Typical catalytic materials
The chemical characteristic of catalysts is as varying as catalysis itself, although some observations can be made. Proton acids are the most extensively used catalysts for various applications, especially for the reactions which involves water, including hydrolysis and its reverse. Multi-functional solids are usually very catalytically active such as graphitic carbon and nanoparticles. Transition metals are mostly used to catalyze redox reactions. For organic synthesis, late transition metals are used such as platinum, palladium, ruthenium, rhodium, gold and iridium.
Stability of Electrocatalysts
Platinum is widely used as a catalyst for chemical reactions. The most important use of platinum is in vehicles, as a catalytic converter, facilitating the complete combustion of unburned hydrocarbon passing through the exhaust (K.M. Bratlie et al., 2007). Platinum monolayer electrocatalysts offer a seriously reduced platinum content while affording considerable possibilities for enhancing their catalytic activity and stability. These electrocatalysts comprise a monolayer of platinum on carbon supported metal or metal alloy nanoparticles. The platinum monolayer approach has several unique features, such as high platinum utilization and enhanced activity, making it very attractive for practical applications with their potential for resolving the problems of high platinum content and low efficiency apparent in conventional electrocatalysts (R.R.Adzic and J. Zhang, 2007).
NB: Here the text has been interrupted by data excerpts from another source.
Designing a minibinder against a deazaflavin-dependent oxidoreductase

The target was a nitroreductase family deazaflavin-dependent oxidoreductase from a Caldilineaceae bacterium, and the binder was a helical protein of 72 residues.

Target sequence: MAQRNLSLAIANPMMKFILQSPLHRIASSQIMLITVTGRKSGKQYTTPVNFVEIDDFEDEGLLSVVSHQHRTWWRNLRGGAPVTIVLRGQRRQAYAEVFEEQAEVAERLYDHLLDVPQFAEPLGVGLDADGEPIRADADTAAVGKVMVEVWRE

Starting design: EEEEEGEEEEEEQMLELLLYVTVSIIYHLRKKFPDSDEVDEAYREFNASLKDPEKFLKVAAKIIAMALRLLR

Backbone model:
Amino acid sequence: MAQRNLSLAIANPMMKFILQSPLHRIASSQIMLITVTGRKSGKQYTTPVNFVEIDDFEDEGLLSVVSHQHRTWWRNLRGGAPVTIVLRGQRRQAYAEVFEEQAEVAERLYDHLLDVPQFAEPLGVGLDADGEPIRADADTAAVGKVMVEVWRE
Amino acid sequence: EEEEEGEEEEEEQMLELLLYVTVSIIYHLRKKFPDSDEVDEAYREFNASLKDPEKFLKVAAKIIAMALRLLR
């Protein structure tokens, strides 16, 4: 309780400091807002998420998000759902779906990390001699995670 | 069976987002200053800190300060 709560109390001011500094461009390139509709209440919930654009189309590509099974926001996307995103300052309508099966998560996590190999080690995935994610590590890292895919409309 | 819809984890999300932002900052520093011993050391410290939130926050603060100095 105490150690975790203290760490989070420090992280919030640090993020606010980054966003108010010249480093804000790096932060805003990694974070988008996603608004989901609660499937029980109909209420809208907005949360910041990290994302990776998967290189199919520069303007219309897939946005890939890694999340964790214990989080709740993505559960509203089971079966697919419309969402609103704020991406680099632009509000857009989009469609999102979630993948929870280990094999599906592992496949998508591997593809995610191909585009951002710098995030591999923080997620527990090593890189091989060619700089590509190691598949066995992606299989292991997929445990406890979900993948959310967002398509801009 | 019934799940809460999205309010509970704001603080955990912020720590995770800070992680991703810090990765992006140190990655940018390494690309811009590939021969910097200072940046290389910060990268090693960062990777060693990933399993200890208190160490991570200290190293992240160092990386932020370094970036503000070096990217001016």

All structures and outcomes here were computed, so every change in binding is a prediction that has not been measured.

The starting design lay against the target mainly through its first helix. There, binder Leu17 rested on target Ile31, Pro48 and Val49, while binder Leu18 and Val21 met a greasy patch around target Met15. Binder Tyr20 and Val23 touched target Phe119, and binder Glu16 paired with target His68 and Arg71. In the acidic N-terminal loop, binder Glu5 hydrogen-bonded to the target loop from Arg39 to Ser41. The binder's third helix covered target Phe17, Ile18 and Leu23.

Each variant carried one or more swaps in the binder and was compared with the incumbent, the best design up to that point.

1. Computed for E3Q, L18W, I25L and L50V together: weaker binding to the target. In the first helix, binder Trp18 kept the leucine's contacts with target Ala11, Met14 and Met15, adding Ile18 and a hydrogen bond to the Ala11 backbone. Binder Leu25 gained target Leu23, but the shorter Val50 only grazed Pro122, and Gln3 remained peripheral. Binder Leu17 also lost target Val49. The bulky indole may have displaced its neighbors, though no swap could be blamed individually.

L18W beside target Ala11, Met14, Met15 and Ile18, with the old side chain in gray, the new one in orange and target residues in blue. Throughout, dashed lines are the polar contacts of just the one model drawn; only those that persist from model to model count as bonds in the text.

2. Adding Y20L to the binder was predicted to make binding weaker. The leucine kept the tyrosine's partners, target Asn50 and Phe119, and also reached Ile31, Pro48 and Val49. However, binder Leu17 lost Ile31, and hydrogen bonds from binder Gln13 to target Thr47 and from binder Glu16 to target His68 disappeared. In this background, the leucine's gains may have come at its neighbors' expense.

Fuel cells are the electrochemical devices that convert the chemical energy stored in molecular hydrogen to electrical energy. As described earlier it is a chemical device thus electrochemical methods are account to play important roles in characterizing the fuel cell and its various components such as the catalyst, membrane and electrode. The electrochemical characterization method accommodates several steps such as the potential step, potential sweep, potential cycling and rotating disk electrode. Fuel cell characterization also depends on some of these mentioned steps. An electrochemical reaction basically involves the different steps such as transfer of the reactants to the electrode surface, adsorption of the reactants on the surface of the electrode, charge distribution through oxidation or reduction on electrode surface and transport of the products from an electrode surface. The necessity of an electrochemical characterisation is to determine the details of different step and likewise the characterization are carried out.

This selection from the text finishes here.